#### [TASK DATA]
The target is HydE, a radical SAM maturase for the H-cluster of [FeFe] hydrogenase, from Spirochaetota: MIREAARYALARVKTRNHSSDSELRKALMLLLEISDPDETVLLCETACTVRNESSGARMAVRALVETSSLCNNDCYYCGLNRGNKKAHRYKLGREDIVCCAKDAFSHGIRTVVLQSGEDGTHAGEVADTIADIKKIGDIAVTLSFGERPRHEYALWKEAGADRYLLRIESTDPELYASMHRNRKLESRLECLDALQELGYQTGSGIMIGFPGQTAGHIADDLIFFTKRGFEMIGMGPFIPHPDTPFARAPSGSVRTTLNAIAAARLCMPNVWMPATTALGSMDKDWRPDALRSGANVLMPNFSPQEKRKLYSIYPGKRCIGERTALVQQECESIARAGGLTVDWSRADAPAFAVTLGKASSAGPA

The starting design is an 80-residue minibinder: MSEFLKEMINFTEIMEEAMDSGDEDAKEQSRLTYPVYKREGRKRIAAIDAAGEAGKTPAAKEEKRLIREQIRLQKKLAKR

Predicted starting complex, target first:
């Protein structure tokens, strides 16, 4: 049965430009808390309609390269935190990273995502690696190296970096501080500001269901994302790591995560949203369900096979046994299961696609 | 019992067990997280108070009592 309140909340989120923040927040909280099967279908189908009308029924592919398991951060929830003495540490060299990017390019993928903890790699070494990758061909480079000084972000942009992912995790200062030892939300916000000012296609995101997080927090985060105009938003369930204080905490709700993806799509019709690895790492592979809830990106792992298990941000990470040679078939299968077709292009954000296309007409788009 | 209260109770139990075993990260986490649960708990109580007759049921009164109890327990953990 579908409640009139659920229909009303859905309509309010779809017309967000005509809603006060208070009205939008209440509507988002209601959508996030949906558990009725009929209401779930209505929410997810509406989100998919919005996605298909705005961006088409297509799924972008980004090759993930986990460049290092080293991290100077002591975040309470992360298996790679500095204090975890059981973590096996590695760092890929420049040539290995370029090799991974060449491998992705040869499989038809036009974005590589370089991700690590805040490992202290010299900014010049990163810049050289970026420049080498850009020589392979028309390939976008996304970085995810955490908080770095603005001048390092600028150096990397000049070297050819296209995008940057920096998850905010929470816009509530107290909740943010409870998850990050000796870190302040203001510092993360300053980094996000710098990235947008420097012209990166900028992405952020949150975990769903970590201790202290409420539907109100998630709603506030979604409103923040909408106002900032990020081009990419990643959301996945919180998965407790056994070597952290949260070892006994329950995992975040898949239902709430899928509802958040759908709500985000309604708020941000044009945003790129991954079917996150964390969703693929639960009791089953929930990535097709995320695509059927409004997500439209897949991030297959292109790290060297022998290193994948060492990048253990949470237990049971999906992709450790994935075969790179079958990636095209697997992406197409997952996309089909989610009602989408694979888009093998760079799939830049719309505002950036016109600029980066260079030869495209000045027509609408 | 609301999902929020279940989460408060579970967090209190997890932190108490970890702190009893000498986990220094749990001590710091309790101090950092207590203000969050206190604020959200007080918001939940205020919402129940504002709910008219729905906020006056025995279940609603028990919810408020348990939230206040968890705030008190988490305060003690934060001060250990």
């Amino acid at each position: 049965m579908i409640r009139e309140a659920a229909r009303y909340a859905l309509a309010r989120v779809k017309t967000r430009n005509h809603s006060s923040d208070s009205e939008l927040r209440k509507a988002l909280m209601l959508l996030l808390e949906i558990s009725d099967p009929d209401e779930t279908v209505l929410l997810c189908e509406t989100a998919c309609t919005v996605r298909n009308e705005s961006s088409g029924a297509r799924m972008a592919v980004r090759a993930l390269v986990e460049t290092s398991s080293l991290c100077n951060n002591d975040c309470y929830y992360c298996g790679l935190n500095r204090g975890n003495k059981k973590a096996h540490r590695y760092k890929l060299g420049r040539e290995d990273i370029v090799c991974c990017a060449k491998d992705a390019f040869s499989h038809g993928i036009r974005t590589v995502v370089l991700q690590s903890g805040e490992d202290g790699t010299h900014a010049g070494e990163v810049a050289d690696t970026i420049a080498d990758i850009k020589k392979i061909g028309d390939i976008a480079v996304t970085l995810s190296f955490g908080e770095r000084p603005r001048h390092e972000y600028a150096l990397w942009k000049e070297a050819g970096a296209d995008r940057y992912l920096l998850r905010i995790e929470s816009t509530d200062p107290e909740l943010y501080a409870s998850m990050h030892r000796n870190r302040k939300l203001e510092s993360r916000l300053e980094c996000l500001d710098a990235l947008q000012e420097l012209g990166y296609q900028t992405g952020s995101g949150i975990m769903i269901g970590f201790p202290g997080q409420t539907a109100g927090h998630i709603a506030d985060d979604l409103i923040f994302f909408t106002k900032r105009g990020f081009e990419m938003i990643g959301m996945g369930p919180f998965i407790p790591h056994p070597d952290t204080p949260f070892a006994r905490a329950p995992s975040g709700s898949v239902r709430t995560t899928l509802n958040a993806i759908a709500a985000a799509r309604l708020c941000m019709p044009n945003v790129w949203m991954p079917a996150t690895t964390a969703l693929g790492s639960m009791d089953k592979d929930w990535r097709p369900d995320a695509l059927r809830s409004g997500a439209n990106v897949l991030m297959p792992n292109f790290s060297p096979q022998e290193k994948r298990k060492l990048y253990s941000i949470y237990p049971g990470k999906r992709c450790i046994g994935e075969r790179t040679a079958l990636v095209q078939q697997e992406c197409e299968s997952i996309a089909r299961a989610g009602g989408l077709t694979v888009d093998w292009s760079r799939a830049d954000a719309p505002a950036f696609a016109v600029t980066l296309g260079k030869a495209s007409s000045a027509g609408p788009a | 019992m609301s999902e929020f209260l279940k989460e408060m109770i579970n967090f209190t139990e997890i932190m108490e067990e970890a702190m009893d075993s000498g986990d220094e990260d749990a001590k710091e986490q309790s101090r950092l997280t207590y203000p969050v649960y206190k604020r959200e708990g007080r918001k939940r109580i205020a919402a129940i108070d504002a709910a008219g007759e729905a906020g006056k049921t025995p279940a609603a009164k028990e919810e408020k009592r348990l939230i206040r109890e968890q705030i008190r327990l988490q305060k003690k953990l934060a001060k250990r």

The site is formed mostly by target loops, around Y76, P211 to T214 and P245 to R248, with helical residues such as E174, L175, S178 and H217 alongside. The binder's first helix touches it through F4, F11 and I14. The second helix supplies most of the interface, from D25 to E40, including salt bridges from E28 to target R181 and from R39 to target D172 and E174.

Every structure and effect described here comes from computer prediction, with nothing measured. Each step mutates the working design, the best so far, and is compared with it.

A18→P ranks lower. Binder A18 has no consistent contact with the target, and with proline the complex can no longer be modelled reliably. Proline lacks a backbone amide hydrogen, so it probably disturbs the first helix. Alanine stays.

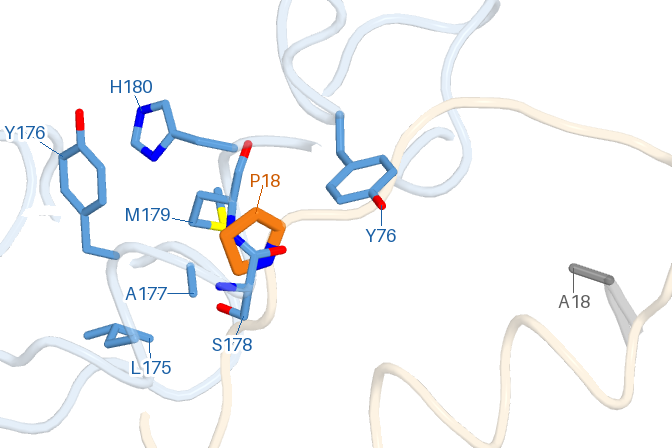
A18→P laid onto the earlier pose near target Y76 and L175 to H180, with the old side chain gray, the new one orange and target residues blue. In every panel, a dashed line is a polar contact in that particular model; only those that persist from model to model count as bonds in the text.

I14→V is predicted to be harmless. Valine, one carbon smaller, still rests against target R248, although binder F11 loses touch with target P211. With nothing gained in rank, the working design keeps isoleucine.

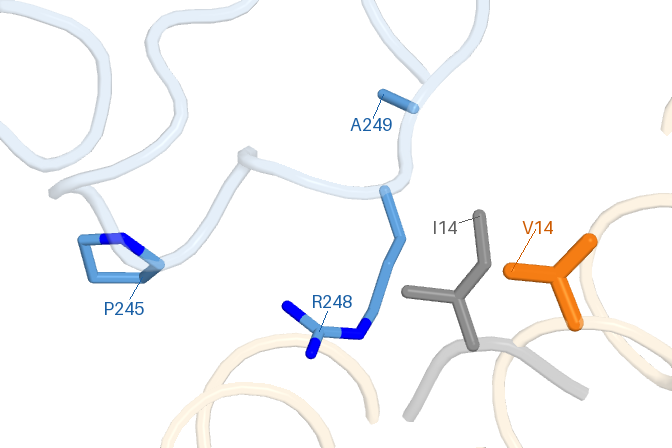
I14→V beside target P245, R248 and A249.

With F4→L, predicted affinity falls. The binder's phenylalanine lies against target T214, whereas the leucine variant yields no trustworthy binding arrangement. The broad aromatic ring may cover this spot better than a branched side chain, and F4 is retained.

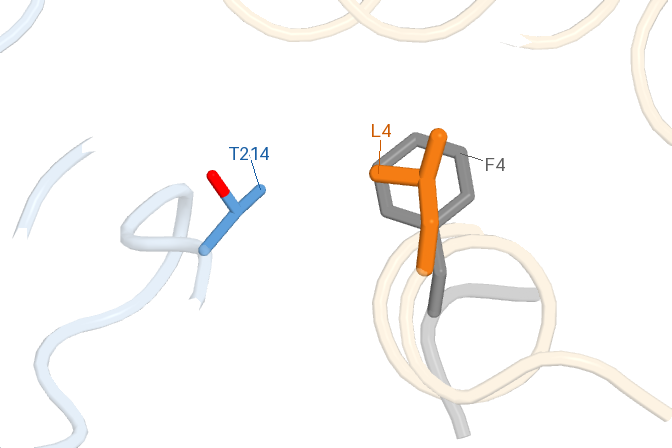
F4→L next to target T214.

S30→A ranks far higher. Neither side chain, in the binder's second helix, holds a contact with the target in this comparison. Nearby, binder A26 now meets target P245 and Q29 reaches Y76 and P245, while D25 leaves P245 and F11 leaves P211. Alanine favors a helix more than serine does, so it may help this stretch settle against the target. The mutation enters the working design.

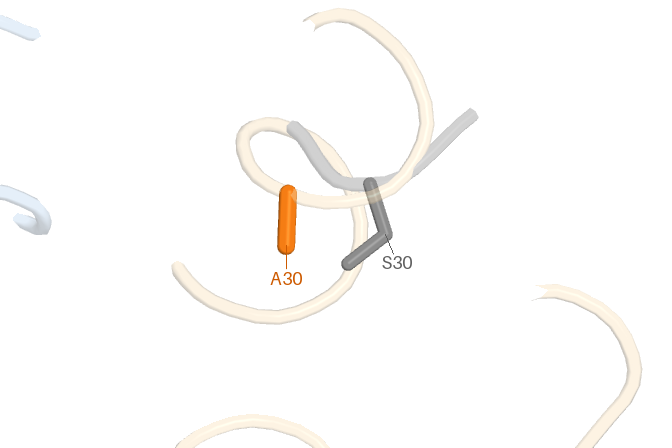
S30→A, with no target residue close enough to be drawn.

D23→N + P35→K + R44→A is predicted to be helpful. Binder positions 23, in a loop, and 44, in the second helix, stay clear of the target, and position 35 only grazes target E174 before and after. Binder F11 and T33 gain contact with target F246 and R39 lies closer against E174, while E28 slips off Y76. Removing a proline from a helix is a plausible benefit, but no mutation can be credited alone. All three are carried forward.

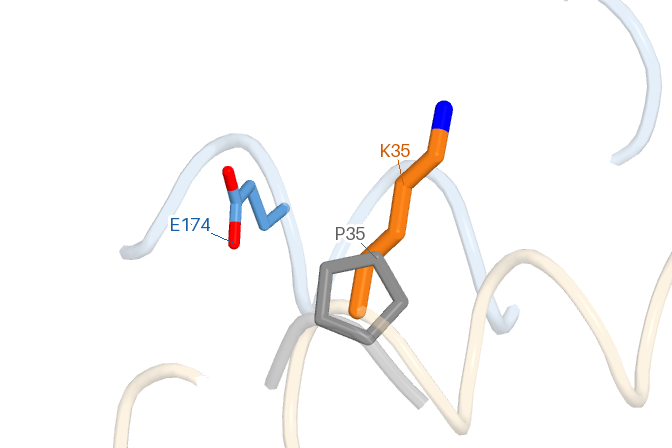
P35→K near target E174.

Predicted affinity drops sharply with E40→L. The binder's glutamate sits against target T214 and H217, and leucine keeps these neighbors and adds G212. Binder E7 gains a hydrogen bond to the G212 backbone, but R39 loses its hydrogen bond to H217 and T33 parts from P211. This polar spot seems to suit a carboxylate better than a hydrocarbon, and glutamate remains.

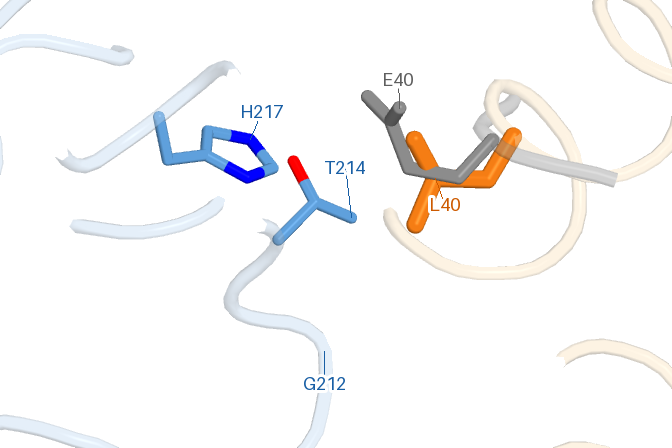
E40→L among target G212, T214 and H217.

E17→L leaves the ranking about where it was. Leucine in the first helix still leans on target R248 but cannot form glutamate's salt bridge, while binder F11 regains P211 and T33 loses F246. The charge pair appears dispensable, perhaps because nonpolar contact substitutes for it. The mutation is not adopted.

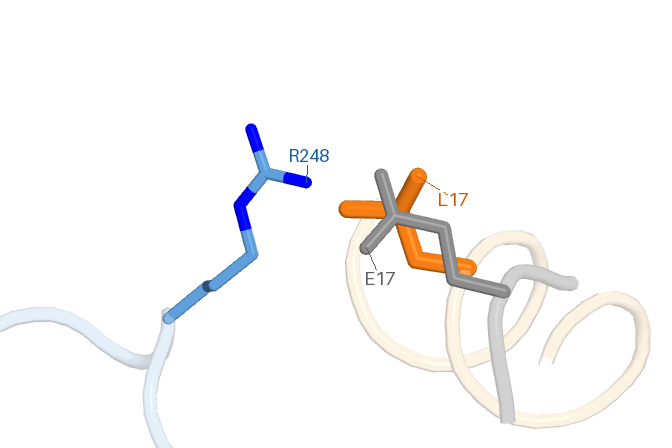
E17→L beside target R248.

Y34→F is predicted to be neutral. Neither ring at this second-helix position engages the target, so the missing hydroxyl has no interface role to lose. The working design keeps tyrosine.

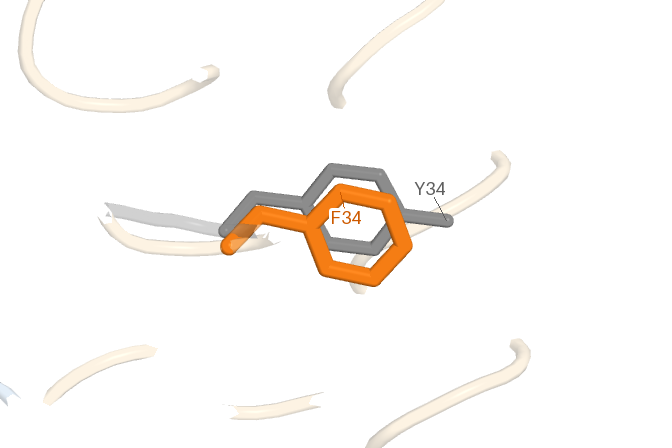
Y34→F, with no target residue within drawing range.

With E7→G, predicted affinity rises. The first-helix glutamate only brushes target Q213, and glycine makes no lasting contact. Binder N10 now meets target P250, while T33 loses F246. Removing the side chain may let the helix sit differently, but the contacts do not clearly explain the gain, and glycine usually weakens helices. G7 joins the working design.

#### [ABOUT THIS TASK]
Taking the entries above, copy word for word the lines from the one with "A18→P laid onto" up to and including the one with "I14→V beside target P245, R248 and A249.", without any picture.

#### [EXERCISE RESULT]
A18→P laid onto the earlier pose near target Y76 and L175 to H180, with the old side chain gray, the new one orange and target residues blue. In every panel, a dashed line is a polar contact in that particular model; only those that persist from model to model count as bonds in the text.

I14→V is predicted to be harmless. Valine, one carbon smaller, still rests against target R248, although binder F11 loses touch with target P211. With nothing gained in rank, the working design keeps isoleucine.

I14→V beside target P245, R248 and A249.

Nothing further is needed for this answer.